→ **What to produce**
Give the number of lines below that contain the word "partner", and nothing else.

=== Exercise data ===

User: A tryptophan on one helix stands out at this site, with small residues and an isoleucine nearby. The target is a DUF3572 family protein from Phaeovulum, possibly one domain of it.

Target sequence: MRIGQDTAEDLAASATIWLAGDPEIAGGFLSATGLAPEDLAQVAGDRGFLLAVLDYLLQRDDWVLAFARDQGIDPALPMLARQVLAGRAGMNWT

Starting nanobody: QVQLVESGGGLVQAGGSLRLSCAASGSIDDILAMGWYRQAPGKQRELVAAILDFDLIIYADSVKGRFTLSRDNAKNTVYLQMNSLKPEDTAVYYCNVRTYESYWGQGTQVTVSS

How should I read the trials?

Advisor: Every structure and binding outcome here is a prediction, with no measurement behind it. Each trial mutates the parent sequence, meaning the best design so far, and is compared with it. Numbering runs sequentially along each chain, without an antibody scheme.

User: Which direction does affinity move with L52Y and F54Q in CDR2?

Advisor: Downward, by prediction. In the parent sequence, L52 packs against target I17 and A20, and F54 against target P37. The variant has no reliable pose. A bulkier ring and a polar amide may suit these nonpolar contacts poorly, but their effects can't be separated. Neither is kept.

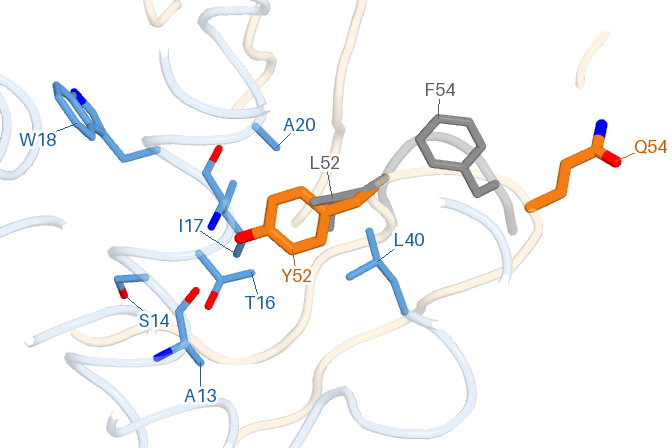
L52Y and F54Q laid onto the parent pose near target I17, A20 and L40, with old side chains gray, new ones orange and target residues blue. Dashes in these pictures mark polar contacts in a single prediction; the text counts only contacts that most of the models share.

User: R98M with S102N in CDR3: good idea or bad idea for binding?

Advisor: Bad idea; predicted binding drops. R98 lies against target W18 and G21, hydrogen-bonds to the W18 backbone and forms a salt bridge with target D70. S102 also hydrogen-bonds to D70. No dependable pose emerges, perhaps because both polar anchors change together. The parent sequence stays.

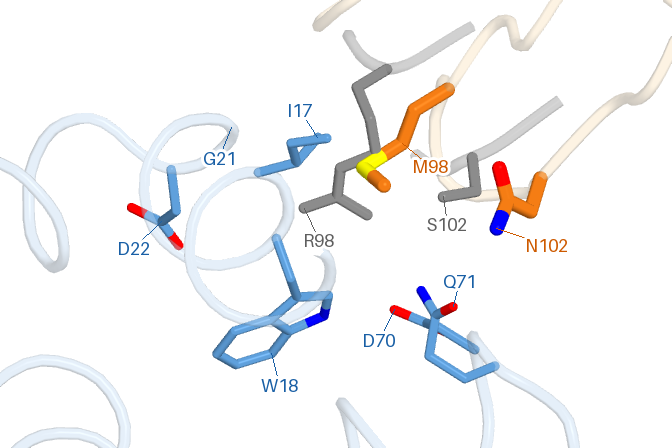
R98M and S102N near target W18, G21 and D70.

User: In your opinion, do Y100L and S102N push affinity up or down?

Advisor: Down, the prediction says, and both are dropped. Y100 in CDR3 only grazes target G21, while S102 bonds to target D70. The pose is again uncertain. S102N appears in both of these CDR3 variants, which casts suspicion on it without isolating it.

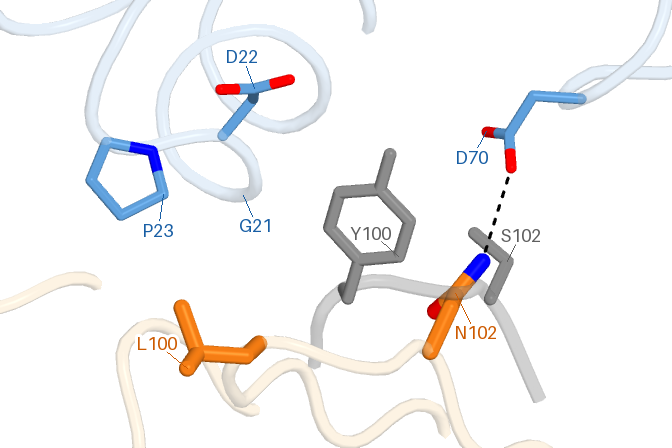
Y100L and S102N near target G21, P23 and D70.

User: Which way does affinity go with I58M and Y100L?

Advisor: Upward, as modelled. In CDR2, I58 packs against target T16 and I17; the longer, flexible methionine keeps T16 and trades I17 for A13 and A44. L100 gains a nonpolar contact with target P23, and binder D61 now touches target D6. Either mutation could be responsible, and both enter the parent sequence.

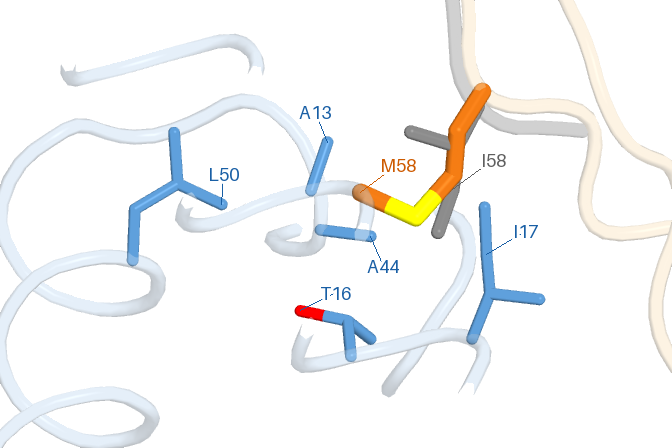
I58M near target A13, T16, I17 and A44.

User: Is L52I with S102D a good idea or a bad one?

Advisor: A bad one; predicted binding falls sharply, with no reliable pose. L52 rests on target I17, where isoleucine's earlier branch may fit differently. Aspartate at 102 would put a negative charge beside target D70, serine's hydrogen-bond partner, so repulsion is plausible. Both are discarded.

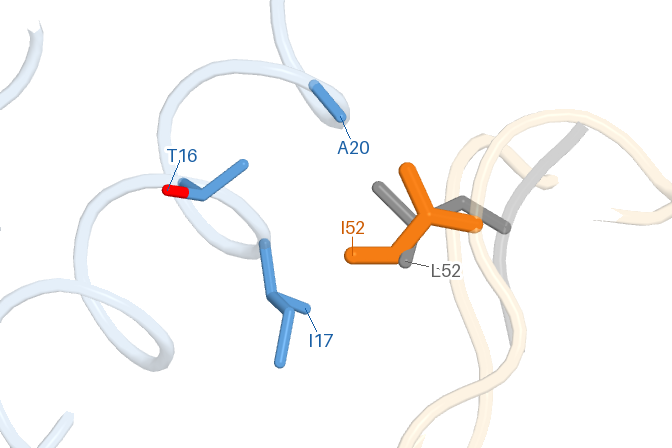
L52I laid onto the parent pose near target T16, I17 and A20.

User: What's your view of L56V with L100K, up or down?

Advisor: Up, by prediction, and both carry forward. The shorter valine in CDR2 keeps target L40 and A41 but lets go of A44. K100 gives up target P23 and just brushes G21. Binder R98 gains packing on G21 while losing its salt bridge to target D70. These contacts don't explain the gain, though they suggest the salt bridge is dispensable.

===
=== Exercise data ===

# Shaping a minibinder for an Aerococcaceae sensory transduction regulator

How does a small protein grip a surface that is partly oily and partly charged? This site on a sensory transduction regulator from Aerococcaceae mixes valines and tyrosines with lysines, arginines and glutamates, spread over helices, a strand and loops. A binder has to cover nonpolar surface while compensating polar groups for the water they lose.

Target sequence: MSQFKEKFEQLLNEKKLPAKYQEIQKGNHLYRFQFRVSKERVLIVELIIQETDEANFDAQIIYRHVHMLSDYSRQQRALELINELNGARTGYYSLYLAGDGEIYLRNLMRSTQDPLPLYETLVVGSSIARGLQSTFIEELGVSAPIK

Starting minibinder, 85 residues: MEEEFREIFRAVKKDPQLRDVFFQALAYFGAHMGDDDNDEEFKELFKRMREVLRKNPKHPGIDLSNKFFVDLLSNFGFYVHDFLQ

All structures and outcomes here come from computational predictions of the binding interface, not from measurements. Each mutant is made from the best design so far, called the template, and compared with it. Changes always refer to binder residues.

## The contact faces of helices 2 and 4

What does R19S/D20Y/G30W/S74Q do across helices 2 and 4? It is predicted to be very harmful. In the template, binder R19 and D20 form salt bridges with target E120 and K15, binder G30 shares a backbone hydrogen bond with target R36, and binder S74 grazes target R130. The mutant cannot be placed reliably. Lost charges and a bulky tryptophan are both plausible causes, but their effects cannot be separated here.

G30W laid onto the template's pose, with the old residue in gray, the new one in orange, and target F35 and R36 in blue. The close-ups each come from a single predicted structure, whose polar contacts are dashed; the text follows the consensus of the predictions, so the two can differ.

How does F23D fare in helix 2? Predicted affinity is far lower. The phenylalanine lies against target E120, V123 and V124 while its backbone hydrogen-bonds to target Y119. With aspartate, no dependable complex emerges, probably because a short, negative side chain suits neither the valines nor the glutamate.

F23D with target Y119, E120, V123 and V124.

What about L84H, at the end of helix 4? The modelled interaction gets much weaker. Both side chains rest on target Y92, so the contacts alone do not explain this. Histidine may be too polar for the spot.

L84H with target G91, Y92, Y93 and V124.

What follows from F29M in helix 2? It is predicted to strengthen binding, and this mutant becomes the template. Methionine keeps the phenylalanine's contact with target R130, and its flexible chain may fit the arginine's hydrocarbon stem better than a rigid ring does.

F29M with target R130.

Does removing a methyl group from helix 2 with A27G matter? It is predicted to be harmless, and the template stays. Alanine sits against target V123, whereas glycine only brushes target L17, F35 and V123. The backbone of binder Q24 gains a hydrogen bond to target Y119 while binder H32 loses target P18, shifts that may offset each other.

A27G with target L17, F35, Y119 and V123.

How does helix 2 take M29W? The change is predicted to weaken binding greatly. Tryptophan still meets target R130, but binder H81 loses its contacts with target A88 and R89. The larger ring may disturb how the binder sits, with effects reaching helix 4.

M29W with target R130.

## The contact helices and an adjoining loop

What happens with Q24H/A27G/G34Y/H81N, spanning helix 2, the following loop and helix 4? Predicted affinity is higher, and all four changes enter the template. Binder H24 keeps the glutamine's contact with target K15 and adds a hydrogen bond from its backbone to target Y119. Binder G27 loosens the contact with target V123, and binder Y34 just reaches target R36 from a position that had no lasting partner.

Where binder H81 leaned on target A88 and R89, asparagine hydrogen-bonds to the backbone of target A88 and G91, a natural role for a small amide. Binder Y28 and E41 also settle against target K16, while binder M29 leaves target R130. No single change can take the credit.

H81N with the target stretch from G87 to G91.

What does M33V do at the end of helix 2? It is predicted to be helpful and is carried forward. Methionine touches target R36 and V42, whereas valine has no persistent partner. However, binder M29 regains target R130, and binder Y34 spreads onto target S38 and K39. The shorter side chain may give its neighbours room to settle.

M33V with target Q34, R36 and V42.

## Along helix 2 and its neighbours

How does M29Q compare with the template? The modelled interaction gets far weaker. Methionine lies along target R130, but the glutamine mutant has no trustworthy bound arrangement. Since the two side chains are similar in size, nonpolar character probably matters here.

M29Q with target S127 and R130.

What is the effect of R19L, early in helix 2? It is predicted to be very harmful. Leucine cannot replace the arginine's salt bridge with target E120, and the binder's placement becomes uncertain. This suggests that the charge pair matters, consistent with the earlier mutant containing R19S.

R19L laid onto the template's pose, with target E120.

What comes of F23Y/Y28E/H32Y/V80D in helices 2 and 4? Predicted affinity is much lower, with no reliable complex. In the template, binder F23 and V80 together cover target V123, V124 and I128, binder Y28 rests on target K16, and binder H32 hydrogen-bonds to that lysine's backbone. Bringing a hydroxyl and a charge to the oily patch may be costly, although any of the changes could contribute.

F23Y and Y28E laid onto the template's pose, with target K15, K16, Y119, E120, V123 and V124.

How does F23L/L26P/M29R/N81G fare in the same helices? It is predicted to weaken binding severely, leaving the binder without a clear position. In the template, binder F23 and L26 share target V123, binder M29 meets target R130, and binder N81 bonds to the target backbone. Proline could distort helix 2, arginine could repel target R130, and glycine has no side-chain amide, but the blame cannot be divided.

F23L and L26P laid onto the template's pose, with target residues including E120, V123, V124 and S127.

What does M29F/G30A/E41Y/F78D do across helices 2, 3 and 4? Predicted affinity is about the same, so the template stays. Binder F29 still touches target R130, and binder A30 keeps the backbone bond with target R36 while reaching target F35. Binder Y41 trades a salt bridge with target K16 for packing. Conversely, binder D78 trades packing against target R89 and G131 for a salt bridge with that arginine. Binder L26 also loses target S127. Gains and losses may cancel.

===

→ **Answer to this task**
3